To disentangle whether fast transitions or phonetic similarity between sounds was causing problems for RD children, we also examined contrasts that were either very similar, i.e., that differed in one phonetic feature, or less similar, i.e., that differed on three phonetic differences. In addition, we compared stop consonant contrasts (with fast transitions) with fricative contrasts (without fast transitions) that both differed only in one phonetic feature and were therefore just as similar. Studdert-Kennedy (2002) has argued that, rather than the occurrence of fast transitions, phonetic similarity may be the underlying reason for problems in speech perception. Our results showed that, for both groups, similar speech sounds involving fast transitions were more difficult to distinguish and that this was not a specific problem for RD children, supporting Studdert-Kennedy’s theory. Similarly, Adlard and Hazan (1998) showed that, with a test involving real words, the highest error rates were obtained when pairs differed in one feature only. Their research also indicated that children made more errors when pairs of nonspeech sounds were similar so this seems to be a general issue in the processing of sounds.

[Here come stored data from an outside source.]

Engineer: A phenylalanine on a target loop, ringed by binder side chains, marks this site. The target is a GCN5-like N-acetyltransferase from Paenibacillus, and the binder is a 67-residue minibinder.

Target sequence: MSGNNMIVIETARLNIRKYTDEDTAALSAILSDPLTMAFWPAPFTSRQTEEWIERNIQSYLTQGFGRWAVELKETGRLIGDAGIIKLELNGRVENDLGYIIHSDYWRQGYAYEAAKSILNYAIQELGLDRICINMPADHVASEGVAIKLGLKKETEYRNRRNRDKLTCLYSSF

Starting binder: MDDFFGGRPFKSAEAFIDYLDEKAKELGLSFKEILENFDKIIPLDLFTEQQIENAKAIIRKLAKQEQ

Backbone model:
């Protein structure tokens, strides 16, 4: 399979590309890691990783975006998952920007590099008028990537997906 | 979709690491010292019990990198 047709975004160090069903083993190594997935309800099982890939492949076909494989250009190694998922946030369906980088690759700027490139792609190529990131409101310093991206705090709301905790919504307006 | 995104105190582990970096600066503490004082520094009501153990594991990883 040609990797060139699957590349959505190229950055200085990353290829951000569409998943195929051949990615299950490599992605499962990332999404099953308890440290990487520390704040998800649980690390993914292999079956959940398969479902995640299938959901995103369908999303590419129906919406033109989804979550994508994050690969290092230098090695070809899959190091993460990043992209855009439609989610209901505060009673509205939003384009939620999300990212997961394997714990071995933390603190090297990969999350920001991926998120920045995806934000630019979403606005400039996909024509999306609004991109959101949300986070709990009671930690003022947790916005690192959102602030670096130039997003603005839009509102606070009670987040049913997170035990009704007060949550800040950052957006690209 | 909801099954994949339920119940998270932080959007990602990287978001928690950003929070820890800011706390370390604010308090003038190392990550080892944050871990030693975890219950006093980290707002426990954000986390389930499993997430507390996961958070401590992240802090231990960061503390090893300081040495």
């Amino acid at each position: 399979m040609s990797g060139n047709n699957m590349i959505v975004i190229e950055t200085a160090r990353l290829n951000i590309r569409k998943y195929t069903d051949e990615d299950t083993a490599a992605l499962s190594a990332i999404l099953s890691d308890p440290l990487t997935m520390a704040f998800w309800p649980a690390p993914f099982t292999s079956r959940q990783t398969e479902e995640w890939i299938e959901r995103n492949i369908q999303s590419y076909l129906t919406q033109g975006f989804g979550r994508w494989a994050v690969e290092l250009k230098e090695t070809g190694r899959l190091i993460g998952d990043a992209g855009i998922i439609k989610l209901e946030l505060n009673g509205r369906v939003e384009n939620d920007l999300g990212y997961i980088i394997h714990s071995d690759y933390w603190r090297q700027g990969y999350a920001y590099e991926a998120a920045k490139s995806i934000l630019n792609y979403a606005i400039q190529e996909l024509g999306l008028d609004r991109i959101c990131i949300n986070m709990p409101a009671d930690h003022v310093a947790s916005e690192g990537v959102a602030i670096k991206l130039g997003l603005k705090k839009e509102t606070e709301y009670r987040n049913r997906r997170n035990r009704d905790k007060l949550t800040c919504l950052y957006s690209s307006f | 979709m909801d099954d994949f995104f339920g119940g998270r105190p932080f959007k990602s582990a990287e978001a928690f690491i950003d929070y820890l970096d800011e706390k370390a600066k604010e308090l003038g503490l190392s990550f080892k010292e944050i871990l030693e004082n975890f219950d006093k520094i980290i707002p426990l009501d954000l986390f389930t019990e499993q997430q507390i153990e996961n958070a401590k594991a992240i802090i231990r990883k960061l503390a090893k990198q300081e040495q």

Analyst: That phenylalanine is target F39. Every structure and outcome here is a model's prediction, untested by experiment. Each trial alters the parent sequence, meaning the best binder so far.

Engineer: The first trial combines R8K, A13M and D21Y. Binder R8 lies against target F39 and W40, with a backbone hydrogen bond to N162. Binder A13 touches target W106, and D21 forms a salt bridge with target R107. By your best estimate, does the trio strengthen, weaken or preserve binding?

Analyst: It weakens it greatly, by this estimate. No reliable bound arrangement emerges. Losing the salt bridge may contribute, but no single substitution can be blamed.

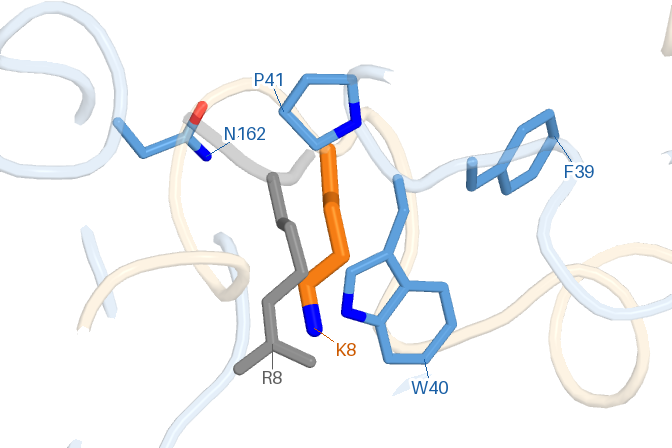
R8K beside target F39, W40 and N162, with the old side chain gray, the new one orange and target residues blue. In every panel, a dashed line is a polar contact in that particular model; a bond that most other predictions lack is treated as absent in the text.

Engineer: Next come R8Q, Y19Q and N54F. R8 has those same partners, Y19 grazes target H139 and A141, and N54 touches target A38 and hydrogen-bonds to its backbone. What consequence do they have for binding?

Tallal (1980) assumed that fast transitions in stop consonants were problematic for RD children. We found that this was indeed the case, yet only when sounds were highly similar. However, in contrast to Tallal, these problems did not differentiate poor readers and controls, and therefore, they do not provide an explanation for the lack of reading speed that is so central to RD children’s problems in transparent orthographies. To conclude, the major finding of the present study was that RD children were slower in identifying sounds relative to CA controls, even though there was no difference in speed of discriminating sounds, suggesting that RD and CA groups differ in identification speed. It is possible that less distinct phonemic categories underlie this lack of processing speed, which in turn may lead to a lack in reading fluency.